Technology is really a symptom of museum practice. As stated in the NMC Horizon museum report:
Some museums are already breaking new ground, moving beyond the familiar territory of preserving and interpreting objects in their collections to exploring their potential as social change agents." (p. 10, emphasis mine)
In a change-ready institution, a little tech training and implementation can go a long way.
Multiple essays in the recent CODE | WORDS "Technology and Theory in the Museum" collection on Medium (reviewed in this blog here) discuss how technology can improve practice inside the museum, treating digital skills as an important and necessary part of openness and self-governance. (Read especially the pieces by Janet Carding, Bridget McKenzie, and Mike Murawski.) Better tech skills all over the museum lead to a better workplace environment for all.
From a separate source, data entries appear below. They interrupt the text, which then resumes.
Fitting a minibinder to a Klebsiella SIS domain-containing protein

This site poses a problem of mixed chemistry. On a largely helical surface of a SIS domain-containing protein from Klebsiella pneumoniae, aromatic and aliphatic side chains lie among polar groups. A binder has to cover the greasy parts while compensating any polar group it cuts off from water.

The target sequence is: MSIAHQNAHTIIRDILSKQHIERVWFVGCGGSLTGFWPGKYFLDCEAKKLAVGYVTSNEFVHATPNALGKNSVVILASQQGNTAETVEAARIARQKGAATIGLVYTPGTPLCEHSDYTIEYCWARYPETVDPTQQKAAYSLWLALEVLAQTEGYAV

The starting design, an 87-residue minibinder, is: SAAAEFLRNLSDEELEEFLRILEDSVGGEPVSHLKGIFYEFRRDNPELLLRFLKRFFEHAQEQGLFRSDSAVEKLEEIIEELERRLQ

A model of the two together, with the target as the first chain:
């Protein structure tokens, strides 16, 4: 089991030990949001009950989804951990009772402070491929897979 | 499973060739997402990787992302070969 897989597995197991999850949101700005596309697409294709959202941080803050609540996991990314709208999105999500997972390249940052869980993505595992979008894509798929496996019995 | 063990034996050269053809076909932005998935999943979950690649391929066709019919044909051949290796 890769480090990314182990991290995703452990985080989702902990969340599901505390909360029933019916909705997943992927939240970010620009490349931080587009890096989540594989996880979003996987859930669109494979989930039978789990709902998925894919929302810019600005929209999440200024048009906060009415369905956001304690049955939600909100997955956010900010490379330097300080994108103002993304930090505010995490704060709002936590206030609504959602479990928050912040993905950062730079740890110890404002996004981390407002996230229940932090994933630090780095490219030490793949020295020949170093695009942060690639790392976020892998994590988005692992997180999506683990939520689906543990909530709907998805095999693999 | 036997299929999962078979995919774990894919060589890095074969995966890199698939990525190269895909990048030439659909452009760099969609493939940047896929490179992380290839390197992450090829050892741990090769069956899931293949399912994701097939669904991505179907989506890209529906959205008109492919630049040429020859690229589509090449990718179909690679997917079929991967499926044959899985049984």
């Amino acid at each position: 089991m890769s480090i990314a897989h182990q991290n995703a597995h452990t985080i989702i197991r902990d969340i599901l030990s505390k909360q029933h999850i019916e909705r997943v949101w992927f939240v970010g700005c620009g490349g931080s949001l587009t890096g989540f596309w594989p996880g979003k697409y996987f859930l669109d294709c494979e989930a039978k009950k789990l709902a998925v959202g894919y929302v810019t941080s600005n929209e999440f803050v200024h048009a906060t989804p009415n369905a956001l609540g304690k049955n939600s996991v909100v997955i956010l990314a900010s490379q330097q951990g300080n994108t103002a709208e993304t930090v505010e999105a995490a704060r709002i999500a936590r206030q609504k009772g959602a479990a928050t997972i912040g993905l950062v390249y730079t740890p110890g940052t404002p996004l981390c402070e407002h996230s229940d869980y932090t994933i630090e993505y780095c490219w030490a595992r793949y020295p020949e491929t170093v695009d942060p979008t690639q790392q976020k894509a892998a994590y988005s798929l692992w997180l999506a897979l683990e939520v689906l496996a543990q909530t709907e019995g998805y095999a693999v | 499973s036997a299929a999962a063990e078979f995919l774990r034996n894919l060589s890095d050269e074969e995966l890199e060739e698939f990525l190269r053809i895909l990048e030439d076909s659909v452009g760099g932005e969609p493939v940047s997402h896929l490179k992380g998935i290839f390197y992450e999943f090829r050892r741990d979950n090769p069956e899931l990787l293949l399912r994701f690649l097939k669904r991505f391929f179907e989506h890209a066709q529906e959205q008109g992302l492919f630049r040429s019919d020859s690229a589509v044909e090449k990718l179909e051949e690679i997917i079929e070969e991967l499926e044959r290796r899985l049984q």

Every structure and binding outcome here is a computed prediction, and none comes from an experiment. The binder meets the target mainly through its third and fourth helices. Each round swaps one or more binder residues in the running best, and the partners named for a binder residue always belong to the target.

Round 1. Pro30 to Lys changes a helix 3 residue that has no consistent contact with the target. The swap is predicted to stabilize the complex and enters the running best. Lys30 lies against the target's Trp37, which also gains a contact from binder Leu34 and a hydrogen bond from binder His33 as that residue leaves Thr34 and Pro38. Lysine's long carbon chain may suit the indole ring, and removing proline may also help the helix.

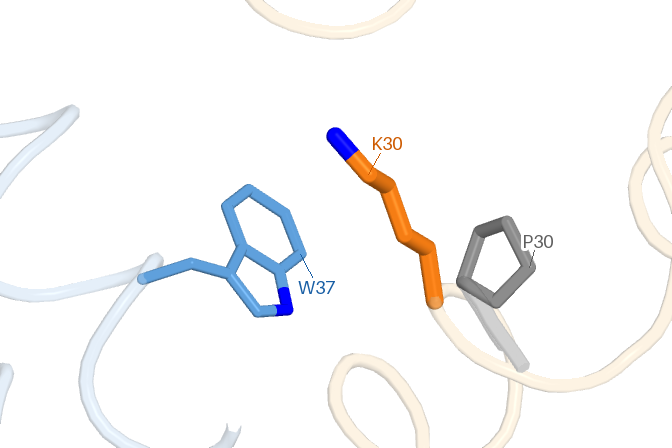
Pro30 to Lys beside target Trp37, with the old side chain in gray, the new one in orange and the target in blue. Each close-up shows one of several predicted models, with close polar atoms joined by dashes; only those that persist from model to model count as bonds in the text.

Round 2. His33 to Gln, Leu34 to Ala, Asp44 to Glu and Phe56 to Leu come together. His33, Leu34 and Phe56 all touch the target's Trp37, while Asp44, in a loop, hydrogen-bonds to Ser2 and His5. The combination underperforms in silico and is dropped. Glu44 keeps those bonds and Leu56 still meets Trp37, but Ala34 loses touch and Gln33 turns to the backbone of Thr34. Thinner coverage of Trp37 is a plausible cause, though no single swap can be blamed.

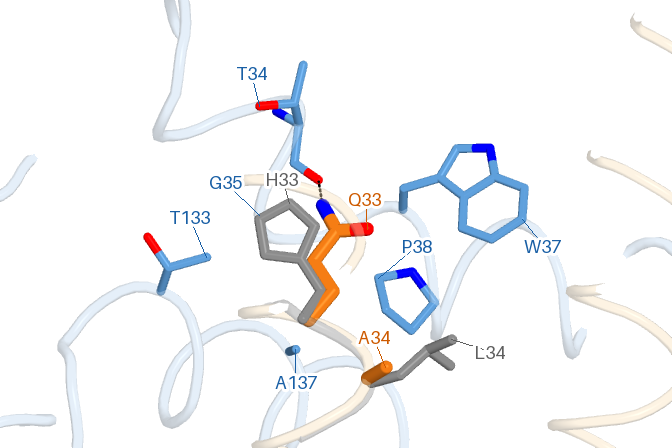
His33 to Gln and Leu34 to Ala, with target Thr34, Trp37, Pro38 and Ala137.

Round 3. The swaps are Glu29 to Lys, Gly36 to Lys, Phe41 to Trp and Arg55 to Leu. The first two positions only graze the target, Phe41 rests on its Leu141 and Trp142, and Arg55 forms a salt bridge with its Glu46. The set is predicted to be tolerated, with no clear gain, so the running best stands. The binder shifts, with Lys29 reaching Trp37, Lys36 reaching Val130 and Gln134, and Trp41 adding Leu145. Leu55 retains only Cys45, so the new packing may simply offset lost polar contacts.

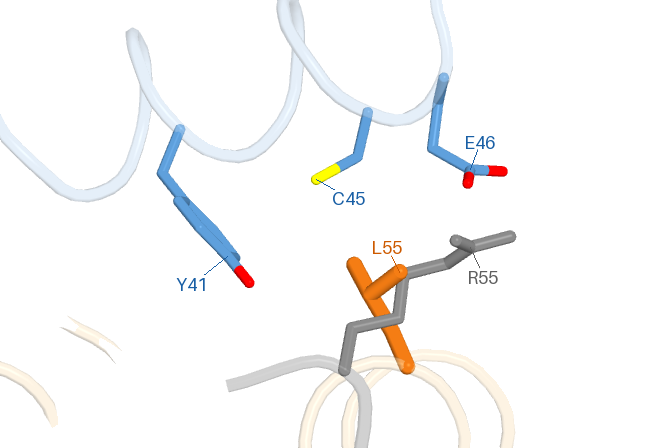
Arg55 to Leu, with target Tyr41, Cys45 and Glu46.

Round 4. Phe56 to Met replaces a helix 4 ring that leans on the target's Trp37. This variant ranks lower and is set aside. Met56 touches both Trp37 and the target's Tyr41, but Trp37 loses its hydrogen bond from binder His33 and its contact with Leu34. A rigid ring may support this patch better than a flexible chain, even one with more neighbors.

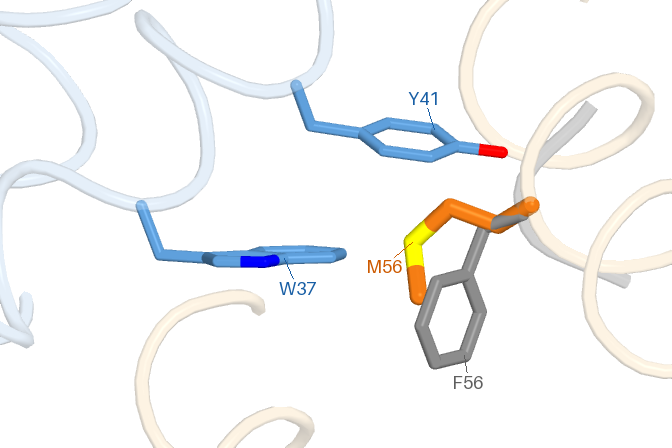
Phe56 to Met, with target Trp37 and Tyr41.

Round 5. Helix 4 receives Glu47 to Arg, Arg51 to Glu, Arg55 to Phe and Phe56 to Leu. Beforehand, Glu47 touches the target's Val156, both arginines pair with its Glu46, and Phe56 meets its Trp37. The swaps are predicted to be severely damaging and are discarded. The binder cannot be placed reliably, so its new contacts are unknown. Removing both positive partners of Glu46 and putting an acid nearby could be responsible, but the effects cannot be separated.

What I'm worried about isn't technology in the museum per se, nor even how to teach staff to use tech, but tech's reach and equality and fairness, so that everyone on staff is using it to the same essential degree and effect, and that there aren't pockets of Luddism opposed to high-end Lab experimentation. "We're all in this together" is critical when we're talking about internal technologies, because the last thing we can afford in the budget-stressed museum field is to have our own digital haves and have-nots.